Tetapi mereka tersangka korupsi tidak secara gratis mendapatkan fasilitas yang mereka inginkan, seperti kasus fasilitas mewah yang didapatkan di Lapas Sukamiskin, Bandung, Jawa Barat dengan tarif antara 200 juta sampai 500 juta. 

Itu hanya contoh kecil saja banyak kasus-kasus yang sidah diungkap tetapi ini memang dijadikan lahan bisnis tersendiri oleh oknum petugas lapas yang berwenang. 

Kalau samapai dengan proses hukumanya saja tersangka korupsi masih bisa menikmati layaknya orang yang tidak dihukum sama sekali lantas apa sebenarnya yang terjadi didalam proses pengadilan negeri kita sendiri?. Apa ini yang diturunkan atau diwariskan oleh penjajah Belanda dahulu kepada kita?

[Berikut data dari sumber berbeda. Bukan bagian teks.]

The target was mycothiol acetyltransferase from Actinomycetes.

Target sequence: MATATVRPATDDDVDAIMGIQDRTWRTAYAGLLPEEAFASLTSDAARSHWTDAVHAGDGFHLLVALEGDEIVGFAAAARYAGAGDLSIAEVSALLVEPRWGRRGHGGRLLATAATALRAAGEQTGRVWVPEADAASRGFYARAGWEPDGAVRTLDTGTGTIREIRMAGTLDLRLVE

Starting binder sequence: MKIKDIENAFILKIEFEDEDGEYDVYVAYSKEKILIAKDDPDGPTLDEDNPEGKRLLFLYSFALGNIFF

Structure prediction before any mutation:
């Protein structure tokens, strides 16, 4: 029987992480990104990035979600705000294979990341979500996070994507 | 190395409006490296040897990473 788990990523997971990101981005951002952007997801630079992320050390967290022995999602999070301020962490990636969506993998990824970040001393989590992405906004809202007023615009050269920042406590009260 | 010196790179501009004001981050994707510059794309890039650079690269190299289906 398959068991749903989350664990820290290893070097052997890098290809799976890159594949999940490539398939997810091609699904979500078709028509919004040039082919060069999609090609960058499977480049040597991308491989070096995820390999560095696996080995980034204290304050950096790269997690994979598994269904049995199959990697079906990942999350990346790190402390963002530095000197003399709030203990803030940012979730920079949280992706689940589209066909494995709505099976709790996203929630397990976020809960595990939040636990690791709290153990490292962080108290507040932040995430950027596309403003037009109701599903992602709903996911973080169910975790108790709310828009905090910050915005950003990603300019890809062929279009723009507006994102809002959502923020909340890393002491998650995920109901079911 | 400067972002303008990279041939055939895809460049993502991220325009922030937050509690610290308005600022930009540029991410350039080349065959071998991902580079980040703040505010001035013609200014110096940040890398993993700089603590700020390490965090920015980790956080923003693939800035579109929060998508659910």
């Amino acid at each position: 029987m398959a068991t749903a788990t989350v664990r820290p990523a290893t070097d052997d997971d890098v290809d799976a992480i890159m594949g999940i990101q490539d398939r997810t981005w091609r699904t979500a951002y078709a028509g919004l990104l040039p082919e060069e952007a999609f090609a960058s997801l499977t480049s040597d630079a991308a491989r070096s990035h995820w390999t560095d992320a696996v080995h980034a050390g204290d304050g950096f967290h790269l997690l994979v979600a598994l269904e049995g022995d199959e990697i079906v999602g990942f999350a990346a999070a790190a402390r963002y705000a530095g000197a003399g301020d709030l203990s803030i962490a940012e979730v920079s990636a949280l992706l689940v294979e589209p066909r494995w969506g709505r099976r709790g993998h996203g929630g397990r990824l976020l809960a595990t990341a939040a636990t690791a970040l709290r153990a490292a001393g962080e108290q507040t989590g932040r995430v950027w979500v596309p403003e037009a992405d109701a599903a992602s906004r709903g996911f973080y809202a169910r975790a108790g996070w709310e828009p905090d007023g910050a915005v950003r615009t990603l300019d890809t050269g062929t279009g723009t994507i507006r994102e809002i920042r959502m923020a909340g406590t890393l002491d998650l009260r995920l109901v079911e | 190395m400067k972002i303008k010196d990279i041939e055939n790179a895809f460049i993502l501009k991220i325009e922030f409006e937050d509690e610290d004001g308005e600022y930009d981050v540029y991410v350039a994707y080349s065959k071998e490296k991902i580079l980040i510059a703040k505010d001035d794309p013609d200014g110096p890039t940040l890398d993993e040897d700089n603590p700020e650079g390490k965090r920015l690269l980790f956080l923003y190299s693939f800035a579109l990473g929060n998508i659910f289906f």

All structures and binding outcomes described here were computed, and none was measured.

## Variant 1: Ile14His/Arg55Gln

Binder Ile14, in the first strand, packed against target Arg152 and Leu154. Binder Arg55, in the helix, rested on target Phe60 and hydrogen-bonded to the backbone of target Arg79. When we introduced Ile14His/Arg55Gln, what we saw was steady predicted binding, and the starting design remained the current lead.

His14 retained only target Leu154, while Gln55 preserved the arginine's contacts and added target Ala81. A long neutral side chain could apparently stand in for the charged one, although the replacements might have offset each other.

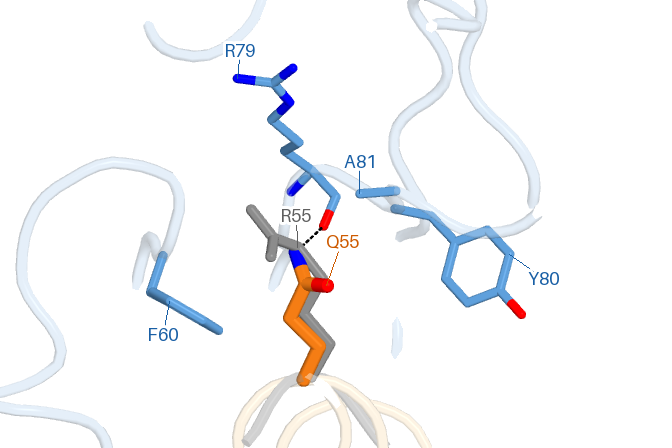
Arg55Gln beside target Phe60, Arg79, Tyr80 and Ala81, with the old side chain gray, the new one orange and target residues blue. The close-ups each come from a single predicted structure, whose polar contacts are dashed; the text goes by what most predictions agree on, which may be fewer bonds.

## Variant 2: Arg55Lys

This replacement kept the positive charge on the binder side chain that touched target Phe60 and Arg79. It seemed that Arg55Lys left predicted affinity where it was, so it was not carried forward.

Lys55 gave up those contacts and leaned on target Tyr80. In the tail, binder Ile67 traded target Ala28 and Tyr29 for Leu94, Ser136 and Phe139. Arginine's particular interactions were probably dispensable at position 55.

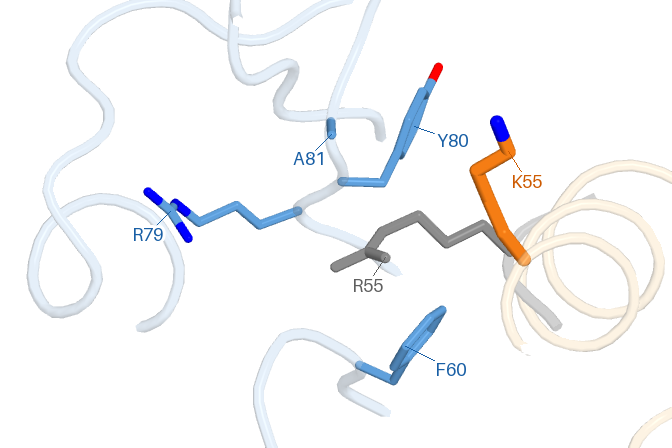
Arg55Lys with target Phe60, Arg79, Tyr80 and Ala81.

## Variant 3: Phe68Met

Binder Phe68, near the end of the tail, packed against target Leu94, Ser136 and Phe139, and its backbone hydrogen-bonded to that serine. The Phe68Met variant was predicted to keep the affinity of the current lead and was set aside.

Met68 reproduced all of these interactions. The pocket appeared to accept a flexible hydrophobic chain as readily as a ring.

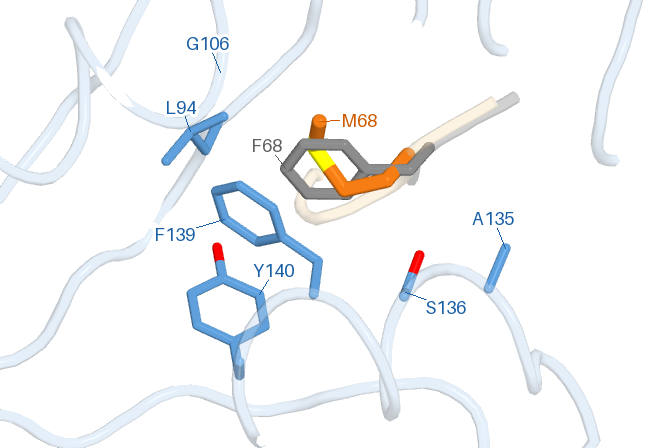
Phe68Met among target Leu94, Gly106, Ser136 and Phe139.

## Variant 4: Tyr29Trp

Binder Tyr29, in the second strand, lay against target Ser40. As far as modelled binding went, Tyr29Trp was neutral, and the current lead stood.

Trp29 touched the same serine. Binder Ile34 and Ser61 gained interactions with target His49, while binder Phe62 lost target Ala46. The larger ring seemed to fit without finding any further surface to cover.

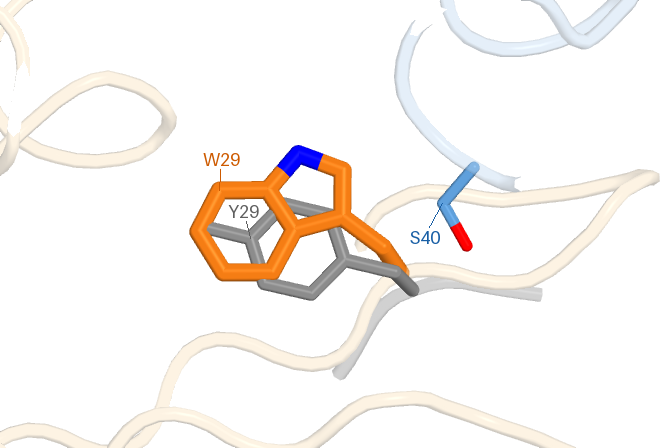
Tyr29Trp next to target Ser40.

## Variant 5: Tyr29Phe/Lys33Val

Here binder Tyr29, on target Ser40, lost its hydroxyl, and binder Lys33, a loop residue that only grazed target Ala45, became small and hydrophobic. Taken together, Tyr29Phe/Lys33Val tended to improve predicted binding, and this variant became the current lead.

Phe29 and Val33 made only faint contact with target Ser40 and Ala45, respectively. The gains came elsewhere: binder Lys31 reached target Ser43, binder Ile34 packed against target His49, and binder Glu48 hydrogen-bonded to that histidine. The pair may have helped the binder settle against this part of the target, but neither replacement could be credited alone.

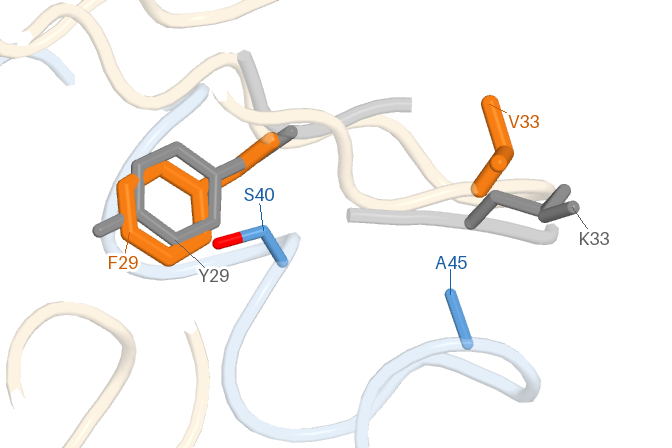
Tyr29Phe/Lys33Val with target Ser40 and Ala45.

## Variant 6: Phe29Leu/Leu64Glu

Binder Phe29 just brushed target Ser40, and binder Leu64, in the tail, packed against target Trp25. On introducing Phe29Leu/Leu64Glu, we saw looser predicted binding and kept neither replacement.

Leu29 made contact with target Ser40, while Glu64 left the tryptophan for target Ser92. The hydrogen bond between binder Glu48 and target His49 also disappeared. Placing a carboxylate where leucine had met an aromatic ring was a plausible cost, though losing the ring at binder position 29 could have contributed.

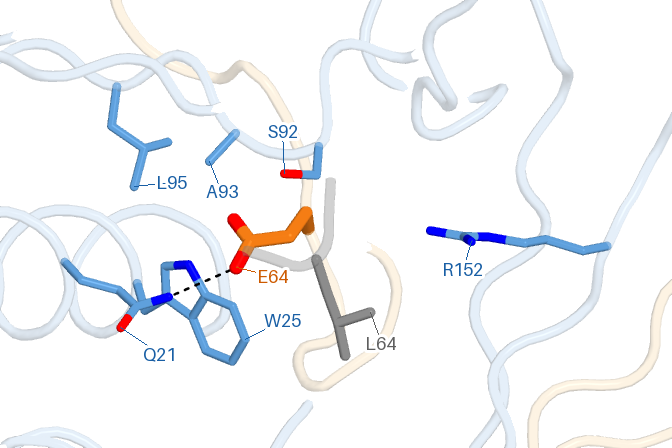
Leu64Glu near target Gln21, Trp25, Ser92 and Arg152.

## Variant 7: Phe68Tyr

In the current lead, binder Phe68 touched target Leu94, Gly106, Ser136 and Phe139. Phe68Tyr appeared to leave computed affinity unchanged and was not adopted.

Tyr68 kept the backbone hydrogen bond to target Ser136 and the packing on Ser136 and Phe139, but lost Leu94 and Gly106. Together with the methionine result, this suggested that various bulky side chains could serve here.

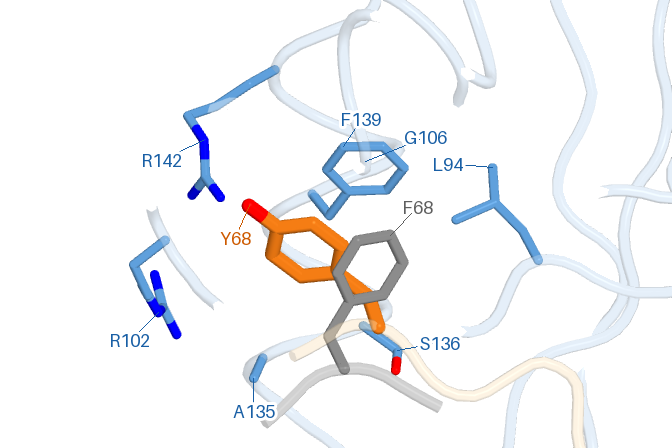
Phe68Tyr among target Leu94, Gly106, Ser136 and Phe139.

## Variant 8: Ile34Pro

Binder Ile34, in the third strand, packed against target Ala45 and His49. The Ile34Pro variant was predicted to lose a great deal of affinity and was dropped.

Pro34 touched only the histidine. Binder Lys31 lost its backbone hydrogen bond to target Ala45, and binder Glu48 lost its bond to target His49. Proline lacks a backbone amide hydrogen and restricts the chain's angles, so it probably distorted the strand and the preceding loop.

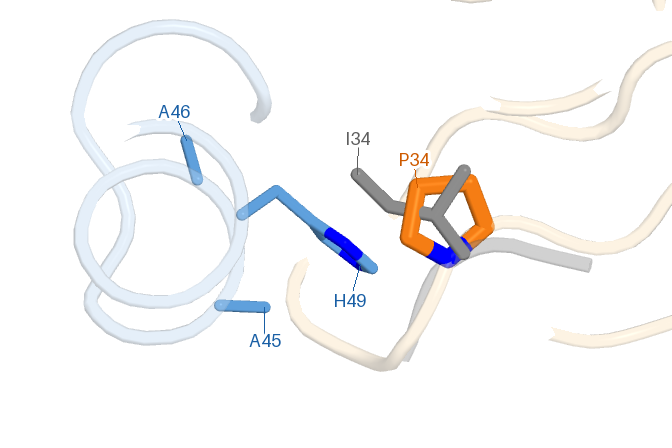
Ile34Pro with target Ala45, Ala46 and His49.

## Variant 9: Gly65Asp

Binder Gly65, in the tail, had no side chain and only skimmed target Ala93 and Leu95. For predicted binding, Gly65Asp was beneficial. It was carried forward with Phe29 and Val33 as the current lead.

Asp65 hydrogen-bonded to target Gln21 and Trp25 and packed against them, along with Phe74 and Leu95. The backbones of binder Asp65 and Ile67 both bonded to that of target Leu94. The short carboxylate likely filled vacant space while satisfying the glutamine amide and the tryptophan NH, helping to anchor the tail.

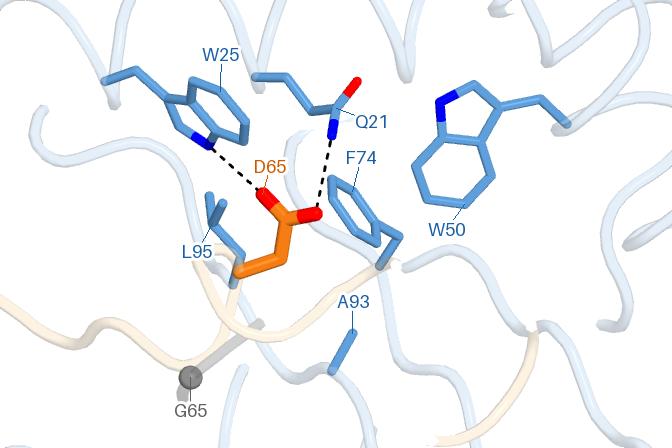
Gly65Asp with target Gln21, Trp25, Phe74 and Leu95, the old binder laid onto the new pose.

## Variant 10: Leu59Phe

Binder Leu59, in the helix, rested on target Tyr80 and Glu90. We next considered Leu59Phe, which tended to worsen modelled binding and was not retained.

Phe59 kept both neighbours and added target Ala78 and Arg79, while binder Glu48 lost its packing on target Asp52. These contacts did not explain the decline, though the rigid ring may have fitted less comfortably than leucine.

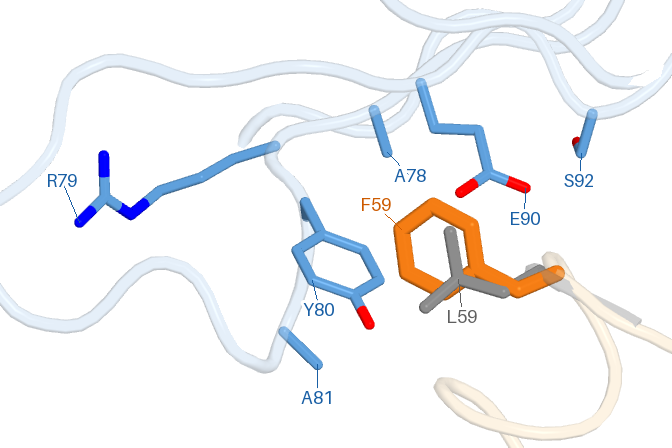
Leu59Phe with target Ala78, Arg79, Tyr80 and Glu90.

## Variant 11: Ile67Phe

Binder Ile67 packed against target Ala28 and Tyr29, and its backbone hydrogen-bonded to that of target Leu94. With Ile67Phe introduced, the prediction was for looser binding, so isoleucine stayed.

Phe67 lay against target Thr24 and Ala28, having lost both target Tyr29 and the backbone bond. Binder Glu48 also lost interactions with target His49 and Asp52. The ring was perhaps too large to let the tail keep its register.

Sebab korupsi ini terjadi juga pada masa penjajahan Belanda. 

Dampak yang ditimbukan juga tak tanggung Negara saja bisa merugi besar berdasarkan data dari Indonesian Corruption Watch (ICW) mencatat nilai kerugian Negara akibat korupsi yang ditangani oleh Komisi Pemberantasan Korupsi (KPK) sebesar Rp 805 miliar pada tahun 2020, angka ini turun 87% dari tahun yang sebelumnya sebesar Rp 6,2 triliun. 

Kinerja KPK juga mengalami penurunan dari jumlah kasus yang ditangani hanya 15 kasus dengan jumlah tersangka 75 dari tahun 2019 sebanyak 155 orang dengan 62 kasus.

Korupsi Budaya Lama?

Kalau bisa dibilang budaya memang tak etis karena budaya merupakan sebuah kultur yang dibentuk atas adat masyarakat, penyebutan korupsi sebagai budaya ini dikarenakan memang sebenarnya korupsi sudah mendarah daging dalam birokrasi di Indonesia. 

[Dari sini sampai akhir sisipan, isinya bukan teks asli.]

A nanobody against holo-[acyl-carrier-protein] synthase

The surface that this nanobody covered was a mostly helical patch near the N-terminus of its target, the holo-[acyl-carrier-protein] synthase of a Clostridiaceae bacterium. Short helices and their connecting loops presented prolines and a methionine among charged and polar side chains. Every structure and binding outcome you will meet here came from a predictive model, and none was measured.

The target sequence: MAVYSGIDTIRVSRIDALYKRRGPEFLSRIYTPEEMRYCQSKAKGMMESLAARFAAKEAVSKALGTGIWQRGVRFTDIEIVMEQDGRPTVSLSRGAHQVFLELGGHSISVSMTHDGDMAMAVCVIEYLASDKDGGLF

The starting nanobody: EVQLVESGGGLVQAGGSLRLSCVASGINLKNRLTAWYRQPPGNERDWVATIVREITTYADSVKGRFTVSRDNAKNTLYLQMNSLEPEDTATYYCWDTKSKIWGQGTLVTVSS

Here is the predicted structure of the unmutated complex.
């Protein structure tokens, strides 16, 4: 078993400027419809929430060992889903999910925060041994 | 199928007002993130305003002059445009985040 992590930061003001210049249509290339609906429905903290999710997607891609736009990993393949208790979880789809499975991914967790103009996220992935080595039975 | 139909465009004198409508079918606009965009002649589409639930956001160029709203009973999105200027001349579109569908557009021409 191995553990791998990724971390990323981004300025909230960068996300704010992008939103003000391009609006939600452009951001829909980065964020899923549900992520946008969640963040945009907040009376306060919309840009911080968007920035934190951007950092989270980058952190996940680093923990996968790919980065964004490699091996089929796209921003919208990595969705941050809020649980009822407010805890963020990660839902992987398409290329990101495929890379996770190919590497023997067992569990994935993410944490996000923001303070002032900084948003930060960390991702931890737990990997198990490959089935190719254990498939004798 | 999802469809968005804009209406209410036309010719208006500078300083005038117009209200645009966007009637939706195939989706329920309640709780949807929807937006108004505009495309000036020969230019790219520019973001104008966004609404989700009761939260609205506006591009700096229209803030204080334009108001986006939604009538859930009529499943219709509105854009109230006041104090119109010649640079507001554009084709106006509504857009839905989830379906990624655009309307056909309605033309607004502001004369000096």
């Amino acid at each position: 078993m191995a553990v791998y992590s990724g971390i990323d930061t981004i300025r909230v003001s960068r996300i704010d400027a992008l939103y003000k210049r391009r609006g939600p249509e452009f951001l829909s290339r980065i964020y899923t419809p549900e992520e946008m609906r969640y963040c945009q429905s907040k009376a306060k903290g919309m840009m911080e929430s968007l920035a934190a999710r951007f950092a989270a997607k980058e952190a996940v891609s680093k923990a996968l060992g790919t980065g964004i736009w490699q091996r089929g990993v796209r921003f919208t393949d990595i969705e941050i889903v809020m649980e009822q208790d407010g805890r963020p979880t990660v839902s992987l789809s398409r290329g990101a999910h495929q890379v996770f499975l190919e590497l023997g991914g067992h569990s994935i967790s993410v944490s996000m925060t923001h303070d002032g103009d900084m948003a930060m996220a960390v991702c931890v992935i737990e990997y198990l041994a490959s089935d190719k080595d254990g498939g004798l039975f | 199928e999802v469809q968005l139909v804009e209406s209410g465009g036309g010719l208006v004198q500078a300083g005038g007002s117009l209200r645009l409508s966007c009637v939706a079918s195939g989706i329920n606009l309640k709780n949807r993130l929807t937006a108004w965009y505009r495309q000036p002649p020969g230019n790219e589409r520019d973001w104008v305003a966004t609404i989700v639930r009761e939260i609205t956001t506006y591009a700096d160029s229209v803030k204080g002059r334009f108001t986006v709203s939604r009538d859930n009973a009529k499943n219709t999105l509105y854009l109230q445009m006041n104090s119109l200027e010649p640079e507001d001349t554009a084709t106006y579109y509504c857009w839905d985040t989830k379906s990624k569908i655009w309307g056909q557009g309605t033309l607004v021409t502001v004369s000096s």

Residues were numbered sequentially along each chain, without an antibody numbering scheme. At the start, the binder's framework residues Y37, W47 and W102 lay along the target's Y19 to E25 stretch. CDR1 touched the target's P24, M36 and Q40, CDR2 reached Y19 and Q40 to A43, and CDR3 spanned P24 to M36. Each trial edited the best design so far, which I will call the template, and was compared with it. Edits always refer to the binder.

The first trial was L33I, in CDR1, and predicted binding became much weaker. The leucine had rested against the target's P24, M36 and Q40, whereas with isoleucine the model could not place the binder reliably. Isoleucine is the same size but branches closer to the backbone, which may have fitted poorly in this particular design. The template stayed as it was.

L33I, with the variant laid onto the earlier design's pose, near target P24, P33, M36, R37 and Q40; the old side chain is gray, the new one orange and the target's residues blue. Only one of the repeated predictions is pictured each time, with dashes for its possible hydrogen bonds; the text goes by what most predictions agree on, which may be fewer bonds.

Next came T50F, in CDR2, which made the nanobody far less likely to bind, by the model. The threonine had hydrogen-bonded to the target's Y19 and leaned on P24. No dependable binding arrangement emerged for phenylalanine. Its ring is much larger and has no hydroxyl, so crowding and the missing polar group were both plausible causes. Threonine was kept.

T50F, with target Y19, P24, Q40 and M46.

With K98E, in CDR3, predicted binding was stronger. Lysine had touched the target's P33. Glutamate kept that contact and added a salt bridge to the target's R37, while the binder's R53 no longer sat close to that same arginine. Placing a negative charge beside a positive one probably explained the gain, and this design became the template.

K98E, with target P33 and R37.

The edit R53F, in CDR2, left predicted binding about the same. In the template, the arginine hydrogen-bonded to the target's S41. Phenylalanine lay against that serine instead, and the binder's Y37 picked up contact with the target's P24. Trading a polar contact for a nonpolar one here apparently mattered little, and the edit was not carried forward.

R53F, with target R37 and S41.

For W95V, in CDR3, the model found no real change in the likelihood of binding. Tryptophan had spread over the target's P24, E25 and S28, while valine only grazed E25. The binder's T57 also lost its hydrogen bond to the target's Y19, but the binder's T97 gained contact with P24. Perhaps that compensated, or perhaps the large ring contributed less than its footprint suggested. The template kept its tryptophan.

Tetapi menurut pendapat saya sendiri korupsi merupakan bagian Dark side of Human atau sisi gelap dari manusia yang kaya akan nafsu ketika ada kesempatan yang terbuka lebar. 

Sebab ketika manusia yang berakal tidak bisa mengimbanginya dengan iman atau kereligiusan atau ketakutan akan yang berada dilevel tuhan maka seperti rumah tanpa pancang tonggak, mudah rapuh serta riskan roboh. 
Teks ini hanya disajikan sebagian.